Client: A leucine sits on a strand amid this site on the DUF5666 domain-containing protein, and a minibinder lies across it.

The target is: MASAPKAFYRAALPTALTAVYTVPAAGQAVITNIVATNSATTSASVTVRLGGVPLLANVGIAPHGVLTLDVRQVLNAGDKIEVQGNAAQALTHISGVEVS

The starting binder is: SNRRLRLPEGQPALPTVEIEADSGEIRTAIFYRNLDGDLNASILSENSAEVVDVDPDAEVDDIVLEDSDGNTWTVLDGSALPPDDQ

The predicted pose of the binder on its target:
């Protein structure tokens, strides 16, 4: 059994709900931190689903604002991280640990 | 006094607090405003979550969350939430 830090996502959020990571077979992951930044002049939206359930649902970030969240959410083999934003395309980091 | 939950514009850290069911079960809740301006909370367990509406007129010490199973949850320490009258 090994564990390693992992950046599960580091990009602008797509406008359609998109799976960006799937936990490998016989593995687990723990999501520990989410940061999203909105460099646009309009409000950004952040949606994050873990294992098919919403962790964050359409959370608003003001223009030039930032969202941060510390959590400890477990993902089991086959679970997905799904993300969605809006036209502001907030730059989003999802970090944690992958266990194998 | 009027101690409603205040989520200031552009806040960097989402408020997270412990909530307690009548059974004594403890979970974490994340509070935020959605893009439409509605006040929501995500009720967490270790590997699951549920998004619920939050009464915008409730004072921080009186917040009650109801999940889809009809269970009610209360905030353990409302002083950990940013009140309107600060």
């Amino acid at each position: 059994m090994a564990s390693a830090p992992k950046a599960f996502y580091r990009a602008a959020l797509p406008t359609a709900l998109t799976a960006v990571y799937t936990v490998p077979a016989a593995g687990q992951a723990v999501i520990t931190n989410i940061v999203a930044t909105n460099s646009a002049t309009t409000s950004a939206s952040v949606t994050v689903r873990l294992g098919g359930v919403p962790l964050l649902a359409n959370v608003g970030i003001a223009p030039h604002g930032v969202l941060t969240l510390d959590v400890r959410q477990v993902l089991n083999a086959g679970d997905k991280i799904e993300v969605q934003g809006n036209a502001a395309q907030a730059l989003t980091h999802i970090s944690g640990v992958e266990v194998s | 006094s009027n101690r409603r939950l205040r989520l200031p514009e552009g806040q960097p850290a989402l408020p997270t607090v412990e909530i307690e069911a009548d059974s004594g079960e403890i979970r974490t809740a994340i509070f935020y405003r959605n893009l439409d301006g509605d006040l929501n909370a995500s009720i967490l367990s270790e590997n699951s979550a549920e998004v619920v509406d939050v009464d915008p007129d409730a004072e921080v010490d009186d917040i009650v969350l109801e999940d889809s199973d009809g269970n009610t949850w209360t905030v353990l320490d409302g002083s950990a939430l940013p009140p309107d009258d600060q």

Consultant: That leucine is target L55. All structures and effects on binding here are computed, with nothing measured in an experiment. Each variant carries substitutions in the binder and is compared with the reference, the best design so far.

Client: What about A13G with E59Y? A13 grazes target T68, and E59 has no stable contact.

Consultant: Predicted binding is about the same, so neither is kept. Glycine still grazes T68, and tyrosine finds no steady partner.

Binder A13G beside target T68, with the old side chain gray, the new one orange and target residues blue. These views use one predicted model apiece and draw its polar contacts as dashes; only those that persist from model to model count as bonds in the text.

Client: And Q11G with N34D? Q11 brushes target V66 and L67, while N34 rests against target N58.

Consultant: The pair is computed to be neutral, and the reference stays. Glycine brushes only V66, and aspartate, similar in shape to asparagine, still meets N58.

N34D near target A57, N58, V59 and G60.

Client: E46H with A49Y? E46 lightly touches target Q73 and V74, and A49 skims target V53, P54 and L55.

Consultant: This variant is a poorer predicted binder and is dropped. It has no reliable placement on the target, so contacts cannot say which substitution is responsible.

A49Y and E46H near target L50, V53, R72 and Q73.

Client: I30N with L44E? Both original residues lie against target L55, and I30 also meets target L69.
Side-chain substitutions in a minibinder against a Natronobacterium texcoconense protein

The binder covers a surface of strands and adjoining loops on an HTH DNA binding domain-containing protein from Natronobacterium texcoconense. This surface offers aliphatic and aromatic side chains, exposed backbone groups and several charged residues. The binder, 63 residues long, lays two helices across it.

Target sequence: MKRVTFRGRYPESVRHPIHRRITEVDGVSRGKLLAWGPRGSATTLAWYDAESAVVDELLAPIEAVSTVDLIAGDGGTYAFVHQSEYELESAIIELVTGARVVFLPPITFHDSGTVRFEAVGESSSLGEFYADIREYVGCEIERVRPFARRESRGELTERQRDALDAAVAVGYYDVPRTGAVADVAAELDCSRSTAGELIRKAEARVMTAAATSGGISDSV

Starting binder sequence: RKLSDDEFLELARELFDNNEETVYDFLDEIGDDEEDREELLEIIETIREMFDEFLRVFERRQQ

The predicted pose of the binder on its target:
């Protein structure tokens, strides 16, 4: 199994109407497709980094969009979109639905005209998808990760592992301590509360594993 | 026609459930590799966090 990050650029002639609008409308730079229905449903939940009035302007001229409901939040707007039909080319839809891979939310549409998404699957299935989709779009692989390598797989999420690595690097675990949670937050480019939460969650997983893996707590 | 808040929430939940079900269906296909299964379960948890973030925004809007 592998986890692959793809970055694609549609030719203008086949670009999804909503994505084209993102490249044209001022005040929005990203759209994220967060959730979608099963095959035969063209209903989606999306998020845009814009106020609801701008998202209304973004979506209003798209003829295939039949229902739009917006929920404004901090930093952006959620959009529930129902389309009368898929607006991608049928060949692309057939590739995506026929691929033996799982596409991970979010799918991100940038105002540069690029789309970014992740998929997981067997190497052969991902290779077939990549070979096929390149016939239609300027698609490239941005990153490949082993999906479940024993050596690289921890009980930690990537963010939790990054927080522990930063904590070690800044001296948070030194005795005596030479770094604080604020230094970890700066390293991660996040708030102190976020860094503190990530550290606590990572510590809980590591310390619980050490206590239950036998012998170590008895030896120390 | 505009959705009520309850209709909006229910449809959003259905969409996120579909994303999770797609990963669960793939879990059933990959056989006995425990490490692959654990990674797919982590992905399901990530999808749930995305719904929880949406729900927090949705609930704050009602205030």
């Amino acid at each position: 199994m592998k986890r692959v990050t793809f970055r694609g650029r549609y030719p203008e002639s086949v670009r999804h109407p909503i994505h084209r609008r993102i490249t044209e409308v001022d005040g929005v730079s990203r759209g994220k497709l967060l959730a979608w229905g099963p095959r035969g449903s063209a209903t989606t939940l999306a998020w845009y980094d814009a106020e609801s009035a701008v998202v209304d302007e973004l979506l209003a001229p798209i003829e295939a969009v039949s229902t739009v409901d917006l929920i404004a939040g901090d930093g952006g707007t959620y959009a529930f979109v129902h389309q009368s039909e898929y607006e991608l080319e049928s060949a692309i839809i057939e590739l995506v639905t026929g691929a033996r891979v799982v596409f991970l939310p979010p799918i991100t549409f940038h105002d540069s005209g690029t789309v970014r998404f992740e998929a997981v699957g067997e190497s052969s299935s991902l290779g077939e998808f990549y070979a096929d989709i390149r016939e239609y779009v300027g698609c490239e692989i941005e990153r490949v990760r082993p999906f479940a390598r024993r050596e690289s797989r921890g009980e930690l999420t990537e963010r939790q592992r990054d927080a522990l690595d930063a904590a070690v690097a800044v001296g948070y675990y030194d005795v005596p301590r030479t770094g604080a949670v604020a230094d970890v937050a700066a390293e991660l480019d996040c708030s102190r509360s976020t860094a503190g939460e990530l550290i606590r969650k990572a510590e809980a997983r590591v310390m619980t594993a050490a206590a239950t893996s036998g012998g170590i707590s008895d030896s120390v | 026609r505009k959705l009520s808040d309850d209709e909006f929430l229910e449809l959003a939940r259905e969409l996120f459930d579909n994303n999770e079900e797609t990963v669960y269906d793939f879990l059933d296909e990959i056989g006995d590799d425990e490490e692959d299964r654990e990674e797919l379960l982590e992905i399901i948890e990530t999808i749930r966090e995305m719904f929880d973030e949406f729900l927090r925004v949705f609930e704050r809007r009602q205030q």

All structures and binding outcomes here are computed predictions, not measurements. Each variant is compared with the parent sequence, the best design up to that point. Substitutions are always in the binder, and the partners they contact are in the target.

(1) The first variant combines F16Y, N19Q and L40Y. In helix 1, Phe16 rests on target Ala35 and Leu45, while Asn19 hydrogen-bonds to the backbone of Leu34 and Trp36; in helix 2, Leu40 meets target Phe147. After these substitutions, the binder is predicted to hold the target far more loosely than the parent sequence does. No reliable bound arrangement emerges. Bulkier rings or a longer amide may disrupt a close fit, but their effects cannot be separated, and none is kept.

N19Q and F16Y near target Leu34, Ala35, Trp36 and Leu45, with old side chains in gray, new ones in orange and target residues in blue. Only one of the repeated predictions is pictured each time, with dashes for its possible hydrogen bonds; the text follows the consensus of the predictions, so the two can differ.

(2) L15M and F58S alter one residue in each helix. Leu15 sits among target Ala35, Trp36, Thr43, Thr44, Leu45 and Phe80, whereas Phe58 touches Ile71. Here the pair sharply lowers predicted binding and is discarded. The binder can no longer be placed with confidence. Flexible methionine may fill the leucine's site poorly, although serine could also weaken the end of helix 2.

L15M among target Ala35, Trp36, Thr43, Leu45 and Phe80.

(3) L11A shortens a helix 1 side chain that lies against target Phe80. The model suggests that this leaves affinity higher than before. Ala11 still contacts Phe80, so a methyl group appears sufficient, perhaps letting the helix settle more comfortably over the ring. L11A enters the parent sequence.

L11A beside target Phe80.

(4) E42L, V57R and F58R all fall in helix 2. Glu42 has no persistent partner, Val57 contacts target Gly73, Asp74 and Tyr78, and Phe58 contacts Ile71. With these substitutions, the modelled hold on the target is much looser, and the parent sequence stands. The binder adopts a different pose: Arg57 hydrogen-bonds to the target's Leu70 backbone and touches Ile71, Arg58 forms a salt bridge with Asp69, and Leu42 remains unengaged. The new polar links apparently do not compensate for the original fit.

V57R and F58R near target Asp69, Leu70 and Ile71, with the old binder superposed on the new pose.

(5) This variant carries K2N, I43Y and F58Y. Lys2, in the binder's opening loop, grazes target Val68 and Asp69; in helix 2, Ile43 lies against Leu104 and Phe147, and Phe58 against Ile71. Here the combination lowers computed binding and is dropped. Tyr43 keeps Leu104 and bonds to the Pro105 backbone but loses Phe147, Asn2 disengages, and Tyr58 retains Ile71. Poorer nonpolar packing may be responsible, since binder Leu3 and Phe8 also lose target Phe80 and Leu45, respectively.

▬▬▬

**AIM OF THE TASK:**
Only the lines from the first line of the records through the line with "16, 4: 059994709900931190689903604002991280640990" should be reproduced, exactly and with nothing added.

**TASK RESPONSE:**
Client: A leucine sits on a strand amid this site on the DUF5666 domain-containing protein, and a minibinder lies across it.

The target is: MASAPKAFYRAALPTALTAVYTVPAAGQAVITNIVATNSATTSASVTVRLGGVPLLANVGIAPHGVLTLDVRQVLNAGDKIEVQGNAAQALTHISGVEVS

The starting binder is: SNRRLRLPEGQPALPTVEIEADSGEIRTAIFYRNLDGDLNASILSENSAEVVDVDPDAEVDDIVLEDSDGNTWTVLDGSALPPDDQ

The predicted pose of the binder on its target:
């Protein structure tokens, strides 16, 4: 059994709900931190689903604002991280640990 | 006094607090405003979550969350939430 830090996502959020990571077979992951930044002049939206359930649902970030969240959410083999934003395309980091 | 939950514009850290069911079960809740301006909370367990509406007129010490199973949850320490009258 090994564990390693992992950046599960580091990009602008797509406008359609998109799976960006799937936990490998016989593995687990723990999501520990989410940061999203909105460099646009309009409000950004952040949606994050873990294992098919919403962790964050359409959370608003003001223009030039930032969202941060510390959590400890477990993902089991086959679970997905799904993300969605809006036209502001907030730059989003999802970090944690992958266990194998 | 009027101690409603205040989520200031552009806040960097989402408020997270412990909530307690009548059974004594403890979970974490994340509070935020959605893009439409509605006040929501995500009720967490270790590997699951549920998004619920939050009464915008409730004072921080009186917040009650109801999940889809009809269970009610209360905030353990409302002083950990940013009140309107600060």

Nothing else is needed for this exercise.